As I’m not a lawyer or Constitutional scholar, I’ll leave the analysis of those bills to someone else. (I will note, however, that more than one attorney who specializes in First Amendment jurisprudence has told me Congress simply lacks the power to offer a new definition of obscenity, because that’s the job of the courts, which have already set the Miller Test as the standard – and which have declined on several occasions to amend that test.)
Instead of criticizing Lee’s bills, I’m going to helpfully offer some ideas for a new and different bill, one with a much broader scope than IODA or SCREEN. The way I see it, to merely stretch the bounds of the Constitution and key definitions that shape the contours of the First Amendment is a half-measure, when what this country needs is a bold, decisive, no-rights-barred approach to eviscerating all protections for any and every one of life’s small pleasures that isn’t explicitly endorsed in the Bible — and the Book of Mormon, of course, because how could I leave that tome out when I’m trying to appeal to Mike Lee, a member of the Church of LSD LDS?
So, America, without further ado, allow me to introduce you to the Narrowing Options For Unamerican Nonsense (“NO FUN”) Act.
To be clear, they haven’t drafted the full text of the bill yet, but my talented, hardworking, but admittedly nonexistent staff assures me they’re working on it. I can still give you the gist, though.
Under the NO FUN Act, Americans will no longer be allowed to smoke, sing, dance, drink, fuck (other than for the purpose of omnipotent-deity-sanctioned procreation, of course!), play sports, play video games (other than Joseph Smith’s Tomb Raider) publish or read anything other than the (correct) scripture, or to watch each other do any of the above things.
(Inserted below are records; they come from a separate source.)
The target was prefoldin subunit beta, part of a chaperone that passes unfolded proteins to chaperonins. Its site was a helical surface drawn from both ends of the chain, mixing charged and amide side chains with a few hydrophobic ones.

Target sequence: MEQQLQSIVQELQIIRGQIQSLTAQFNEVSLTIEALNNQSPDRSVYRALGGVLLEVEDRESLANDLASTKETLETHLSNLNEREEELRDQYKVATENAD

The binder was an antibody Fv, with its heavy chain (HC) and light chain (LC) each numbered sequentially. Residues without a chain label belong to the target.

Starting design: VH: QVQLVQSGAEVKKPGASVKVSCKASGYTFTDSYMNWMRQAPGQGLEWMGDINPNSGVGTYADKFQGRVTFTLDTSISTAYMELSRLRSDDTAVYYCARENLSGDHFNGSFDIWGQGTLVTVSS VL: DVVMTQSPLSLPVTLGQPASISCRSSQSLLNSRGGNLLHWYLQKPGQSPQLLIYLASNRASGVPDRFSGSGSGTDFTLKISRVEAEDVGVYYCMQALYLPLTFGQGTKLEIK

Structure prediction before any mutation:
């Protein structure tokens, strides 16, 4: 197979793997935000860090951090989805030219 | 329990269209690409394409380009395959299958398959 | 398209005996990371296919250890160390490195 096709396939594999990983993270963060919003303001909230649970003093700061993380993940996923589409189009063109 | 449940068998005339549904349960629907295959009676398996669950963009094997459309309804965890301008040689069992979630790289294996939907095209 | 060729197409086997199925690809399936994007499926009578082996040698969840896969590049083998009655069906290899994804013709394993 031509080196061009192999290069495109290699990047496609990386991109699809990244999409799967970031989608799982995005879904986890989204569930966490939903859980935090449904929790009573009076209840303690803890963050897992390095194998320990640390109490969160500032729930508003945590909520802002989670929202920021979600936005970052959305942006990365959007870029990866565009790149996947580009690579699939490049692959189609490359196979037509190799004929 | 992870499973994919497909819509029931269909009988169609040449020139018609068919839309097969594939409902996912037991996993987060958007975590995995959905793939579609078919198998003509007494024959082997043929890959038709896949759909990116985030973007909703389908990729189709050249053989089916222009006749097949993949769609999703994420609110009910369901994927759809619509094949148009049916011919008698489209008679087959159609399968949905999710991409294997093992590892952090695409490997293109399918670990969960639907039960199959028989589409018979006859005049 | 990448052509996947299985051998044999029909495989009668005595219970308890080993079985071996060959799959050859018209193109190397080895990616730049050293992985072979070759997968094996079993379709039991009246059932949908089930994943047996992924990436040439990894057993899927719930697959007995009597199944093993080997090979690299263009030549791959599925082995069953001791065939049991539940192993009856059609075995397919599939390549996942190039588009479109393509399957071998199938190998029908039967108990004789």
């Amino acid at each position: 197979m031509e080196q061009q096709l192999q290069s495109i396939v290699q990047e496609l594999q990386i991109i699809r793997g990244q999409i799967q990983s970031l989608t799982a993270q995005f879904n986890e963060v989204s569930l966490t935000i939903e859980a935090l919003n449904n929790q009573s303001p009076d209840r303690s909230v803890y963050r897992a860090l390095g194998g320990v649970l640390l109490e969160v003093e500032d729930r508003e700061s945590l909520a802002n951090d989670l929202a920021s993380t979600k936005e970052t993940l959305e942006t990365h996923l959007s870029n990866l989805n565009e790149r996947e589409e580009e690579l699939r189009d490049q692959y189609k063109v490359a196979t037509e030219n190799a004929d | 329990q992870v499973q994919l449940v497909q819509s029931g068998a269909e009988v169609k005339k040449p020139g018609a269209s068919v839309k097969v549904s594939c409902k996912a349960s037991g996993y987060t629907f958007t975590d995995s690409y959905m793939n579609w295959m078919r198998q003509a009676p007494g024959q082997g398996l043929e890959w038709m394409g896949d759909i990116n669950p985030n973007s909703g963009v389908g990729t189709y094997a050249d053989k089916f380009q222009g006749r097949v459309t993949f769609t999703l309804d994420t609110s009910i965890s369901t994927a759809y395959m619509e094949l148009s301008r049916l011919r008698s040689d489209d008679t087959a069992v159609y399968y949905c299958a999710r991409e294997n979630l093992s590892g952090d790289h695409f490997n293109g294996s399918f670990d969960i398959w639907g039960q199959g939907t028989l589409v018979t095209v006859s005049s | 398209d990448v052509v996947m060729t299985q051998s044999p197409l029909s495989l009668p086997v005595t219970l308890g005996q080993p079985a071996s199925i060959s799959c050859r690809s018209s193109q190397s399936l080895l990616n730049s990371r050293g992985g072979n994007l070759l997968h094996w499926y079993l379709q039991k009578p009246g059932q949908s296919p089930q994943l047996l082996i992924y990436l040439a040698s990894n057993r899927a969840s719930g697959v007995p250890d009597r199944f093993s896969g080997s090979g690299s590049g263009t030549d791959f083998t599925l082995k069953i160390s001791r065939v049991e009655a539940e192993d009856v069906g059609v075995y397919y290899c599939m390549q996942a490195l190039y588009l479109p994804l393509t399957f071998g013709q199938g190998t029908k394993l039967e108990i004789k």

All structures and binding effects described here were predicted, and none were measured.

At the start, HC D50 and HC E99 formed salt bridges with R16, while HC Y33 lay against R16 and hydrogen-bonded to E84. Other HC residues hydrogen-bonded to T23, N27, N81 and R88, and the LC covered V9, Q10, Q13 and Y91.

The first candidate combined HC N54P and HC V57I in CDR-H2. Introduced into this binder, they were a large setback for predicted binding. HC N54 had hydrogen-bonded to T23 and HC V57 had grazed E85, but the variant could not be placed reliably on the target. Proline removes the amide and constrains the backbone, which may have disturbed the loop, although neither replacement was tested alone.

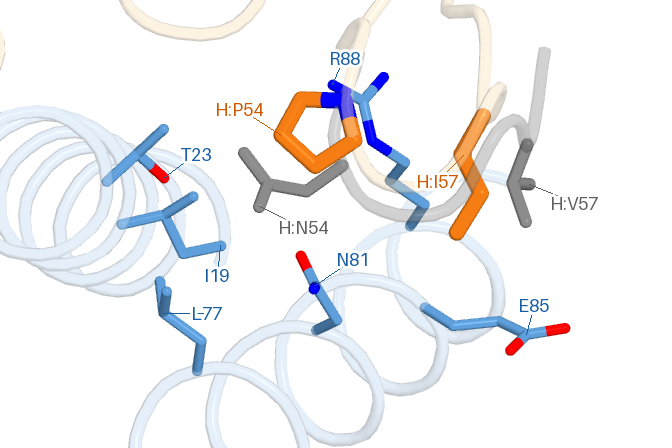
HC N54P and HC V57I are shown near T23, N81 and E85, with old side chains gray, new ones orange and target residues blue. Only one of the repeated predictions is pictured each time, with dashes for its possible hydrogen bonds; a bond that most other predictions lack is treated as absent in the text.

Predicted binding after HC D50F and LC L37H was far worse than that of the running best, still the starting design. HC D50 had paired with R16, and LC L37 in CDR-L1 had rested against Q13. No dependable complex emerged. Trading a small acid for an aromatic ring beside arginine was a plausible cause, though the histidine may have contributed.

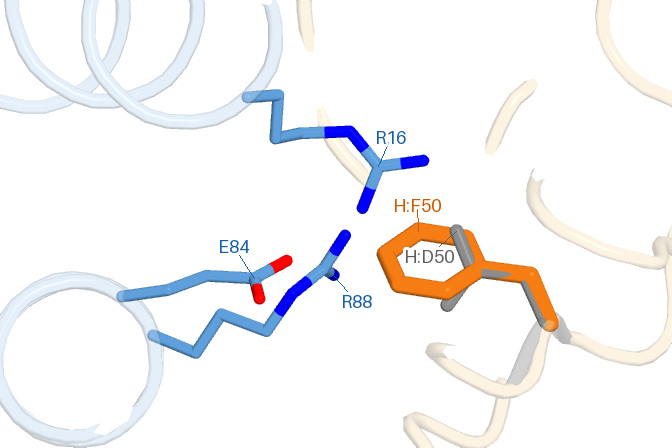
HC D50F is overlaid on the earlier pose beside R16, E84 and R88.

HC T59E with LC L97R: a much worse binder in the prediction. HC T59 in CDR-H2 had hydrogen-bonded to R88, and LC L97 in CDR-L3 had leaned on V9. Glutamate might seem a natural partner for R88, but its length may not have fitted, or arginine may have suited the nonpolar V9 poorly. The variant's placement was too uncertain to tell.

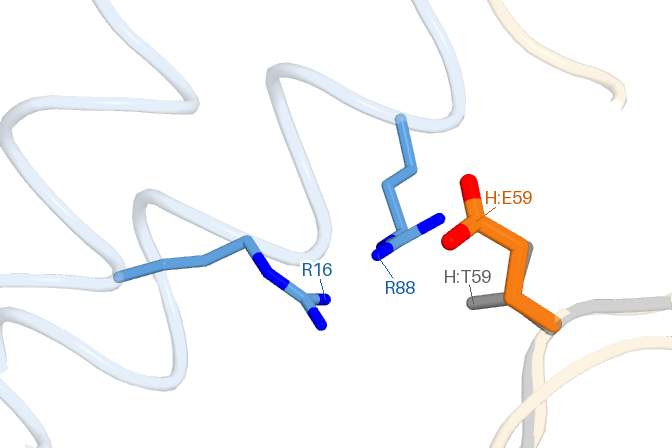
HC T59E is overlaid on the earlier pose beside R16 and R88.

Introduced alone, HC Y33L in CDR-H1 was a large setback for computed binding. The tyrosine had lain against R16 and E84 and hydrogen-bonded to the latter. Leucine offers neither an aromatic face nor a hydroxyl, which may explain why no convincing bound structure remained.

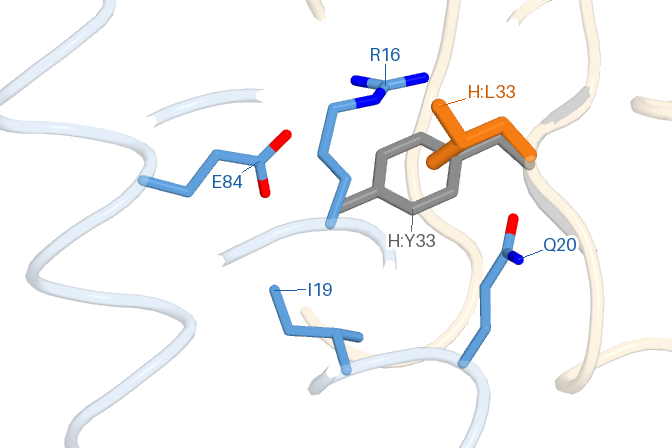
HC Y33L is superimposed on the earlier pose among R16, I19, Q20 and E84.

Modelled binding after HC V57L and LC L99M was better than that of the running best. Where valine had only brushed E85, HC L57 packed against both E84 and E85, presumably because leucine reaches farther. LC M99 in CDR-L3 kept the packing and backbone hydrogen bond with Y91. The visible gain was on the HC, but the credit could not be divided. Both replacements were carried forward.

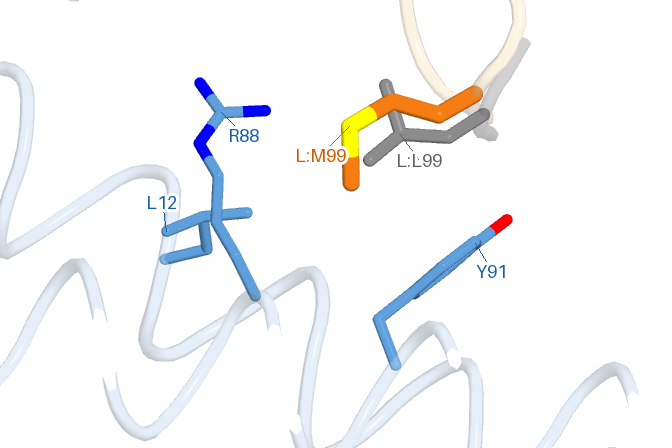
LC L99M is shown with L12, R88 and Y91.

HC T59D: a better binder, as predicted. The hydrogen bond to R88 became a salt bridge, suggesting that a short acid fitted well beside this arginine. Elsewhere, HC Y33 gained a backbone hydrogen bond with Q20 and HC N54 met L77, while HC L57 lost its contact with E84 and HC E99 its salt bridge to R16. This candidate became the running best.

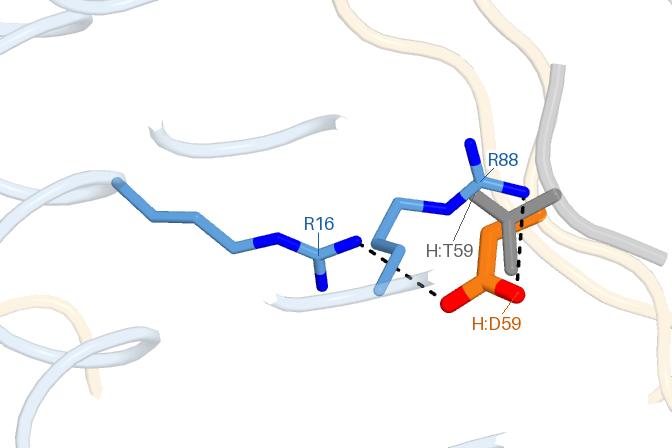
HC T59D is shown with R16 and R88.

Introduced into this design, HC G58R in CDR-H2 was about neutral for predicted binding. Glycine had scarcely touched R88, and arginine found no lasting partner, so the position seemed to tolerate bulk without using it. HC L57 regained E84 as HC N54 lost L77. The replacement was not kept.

This might sound extreme, insane, unconstitutional and dumb – and the NO FUN Act is all those things and more, to be sure – but we’re trying to save America here, people. And as Barry Goldwater once should have said: “Extremism in defense of Real American Values is no vice – and moderation in pursuit of ridding the world of all things that are even remotely enjoyable is no virtue.”
Just think of how much calmer, safer and more godly America will become when everyone is restricted from doing anything other than work, worship and eat!
Granted, after passing the NO FUN Act, we’ll need to come up with some reasonably extreme federal regulations regarding that “eat” part, lest we allow people a moment of sinful mirth at the dinner table. You know what they say: “Eat, but don’t drink and don’t be merry, for tomorrow you may die – and you’d best be wearing your magic underwear when that happens.”